Materials provided:
#####

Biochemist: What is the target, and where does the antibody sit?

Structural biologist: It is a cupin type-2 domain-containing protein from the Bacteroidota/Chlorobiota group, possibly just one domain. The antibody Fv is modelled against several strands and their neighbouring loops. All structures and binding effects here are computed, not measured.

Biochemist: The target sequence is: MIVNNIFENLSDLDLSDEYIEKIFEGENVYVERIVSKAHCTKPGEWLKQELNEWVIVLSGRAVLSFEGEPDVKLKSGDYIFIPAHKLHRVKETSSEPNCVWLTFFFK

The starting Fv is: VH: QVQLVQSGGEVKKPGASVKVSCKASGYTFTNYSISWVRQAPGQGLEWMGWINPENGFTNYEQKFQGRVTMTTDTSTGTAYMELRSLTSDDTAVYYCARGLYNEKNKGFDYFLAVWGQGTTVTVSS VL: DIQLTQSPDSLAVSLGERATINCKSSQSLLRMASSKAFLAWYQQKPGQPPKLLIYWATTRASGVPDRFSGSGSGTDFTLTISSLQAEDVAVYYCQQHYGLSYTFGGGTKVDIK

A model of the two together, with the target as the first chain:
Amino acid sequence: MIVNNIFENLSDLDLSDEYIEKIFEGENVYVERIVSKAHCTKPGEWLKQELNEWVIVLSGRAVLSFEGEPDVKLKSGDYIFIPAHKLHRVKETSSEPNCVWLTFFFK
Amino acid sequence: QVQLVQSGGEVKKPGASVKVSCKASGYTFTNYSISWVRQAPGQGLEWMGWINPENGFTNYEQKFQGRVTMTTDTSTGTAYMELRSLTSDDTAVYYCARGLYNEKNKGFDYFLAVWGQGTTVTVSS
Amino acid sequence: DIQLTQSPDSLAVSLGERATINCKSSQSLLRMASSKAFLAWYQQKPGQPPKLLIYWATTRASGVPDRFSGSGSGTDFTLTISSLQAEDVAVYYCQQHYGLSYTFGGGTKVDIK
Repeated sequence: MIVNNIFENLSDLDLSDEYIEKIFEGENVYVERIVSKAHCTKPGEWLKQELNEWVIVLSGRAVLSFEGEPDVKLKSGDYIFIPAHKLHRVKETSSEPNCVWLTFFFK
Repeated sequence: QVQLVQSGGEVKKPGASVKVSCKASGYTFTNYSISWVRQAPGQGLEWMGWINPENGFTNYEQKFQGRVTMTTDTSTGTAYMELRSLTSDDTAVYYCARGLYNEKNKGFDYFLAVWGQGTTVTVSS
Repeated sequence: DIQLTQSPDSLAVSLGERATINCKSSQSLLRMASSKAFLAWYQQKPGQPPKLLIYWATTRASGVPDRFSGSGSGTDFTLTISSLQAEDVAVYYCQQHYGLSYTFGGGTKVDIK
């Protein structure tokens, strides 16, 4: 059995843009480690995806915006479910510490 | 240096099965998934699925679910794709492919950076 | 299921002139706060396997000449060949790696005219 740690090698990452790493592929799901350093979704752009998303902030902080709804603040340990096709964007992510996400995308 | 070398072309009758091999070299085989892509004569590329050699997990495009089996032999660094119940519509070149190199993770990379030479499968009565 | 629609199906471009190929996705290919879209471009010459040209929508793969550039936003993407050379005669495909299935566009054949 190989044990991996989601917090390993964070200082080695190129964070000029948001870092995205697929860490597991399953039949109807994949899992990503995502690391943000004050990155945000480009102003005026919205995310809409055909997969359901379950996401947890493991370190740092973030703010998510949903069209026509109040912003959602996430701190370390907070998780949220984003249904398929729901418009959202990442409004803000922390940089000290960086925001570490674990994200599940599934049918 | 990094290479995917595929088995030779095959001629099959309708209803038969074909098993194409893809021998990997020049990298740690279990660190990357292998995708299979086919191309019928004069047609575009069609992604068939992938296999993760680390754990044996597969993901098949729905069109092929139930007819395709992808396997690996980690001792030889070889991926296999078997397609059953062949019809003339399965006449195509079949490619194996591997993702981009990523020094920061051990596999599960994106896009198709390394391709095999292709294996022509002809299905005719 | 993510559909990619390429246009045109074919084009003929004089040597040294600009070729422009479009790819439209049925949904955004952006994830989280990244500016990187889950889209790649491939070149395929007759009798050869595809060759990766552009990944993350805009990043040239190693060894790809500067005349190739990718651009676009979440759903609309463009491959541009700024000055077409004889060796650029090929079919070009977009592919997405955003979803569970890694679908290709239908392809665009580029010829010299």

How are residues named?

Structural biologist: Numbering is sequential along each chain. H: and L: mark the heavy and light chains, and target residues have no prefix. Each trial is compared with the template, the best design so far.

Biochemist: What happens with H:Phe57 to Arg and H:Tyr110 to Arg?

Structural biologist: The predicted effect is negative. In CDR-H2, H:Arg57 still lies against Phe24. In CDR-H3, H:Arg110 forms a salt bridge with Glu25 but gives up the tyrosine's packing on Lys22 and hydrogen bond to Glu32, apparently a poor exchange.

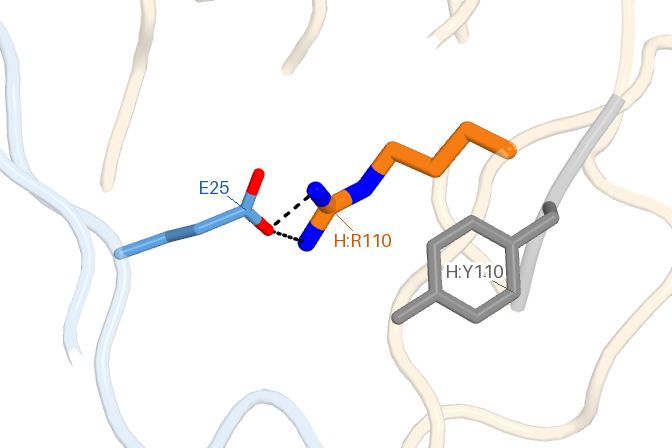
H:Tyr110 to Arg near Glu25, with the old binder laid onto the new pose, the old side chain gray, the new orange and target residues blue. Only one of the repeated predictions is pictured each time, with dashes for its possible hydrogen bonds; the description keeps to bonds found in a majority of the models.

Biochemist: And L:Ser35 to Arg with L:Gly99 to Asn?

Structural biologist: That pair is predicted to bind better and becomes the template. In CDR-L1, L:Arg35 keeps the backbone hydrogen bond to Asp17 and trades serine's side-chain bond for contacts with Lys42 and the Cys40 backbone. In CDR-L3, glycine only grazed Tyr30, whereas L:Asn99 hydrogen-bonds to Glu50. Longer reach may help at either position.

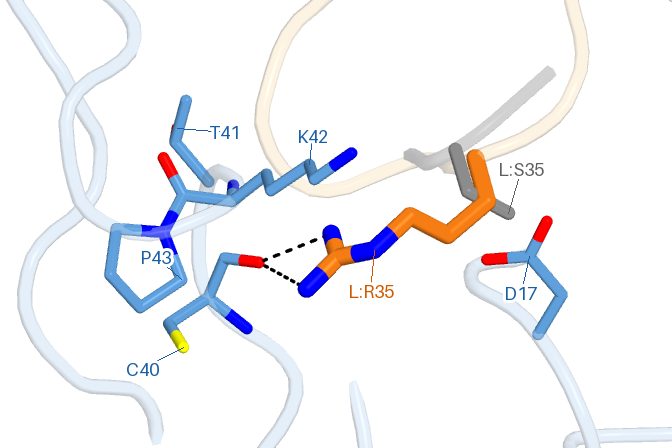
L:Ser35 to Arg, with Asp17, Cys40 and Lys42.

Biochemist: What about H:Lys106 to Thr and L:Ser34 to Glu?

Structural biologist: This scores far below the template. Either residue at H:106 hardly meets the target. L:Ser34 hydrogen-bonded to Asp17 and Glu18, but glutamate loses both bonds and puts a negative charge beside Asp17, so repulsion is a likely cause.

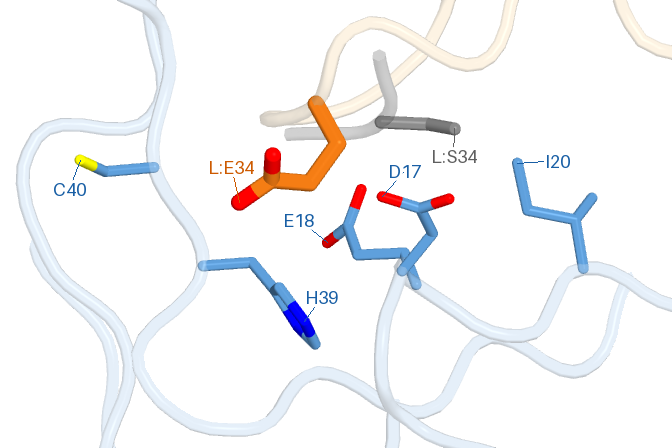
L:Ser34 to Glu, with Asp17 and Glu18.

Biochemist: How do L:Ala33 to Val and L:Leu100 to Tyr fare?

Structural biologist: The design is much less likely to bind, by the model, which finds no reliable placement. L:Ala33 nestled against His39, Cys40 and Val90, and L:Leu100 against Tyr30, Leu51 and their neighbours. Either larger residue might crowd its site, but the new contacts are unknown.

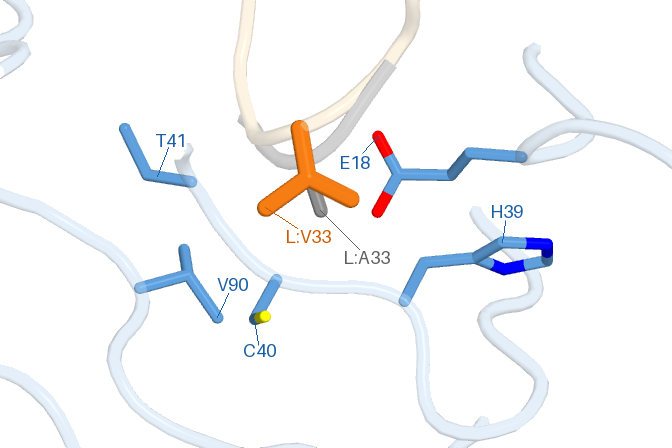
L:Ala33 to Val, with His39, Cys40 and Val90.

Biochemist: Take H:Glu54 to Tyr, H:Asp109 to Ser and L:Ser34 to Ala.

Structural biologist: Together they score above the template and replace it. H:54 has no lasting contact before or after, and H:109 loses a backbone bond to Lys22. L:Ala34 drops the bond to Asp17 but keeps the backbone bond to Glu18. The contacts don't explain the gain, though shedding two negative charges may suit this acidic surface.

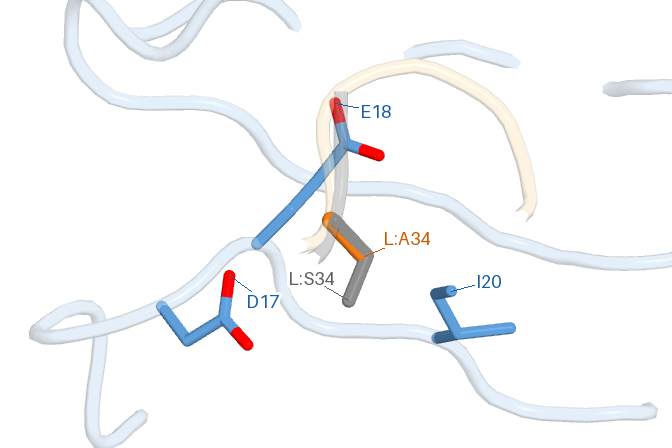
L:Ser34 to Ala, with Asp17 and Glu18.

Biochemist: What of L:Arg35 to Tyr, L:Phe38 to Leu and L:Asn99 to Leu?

#####

Task instructions:
Scan the material above. Extract every line in which the word "What" occurs.

Your solution:
Biochemist: What is the target, and where does the antibody sit?
Biochemist: What happens with H:Phe57 to Arg and H:Tyr110 to Arg?
Biochemist: What about H:Lys106 to Thr and L:Ser34 to Glu?
Biochemist: What of L:Arg35 to Tyr, L:Phe38 to Leu and L:Asn99 to Leu?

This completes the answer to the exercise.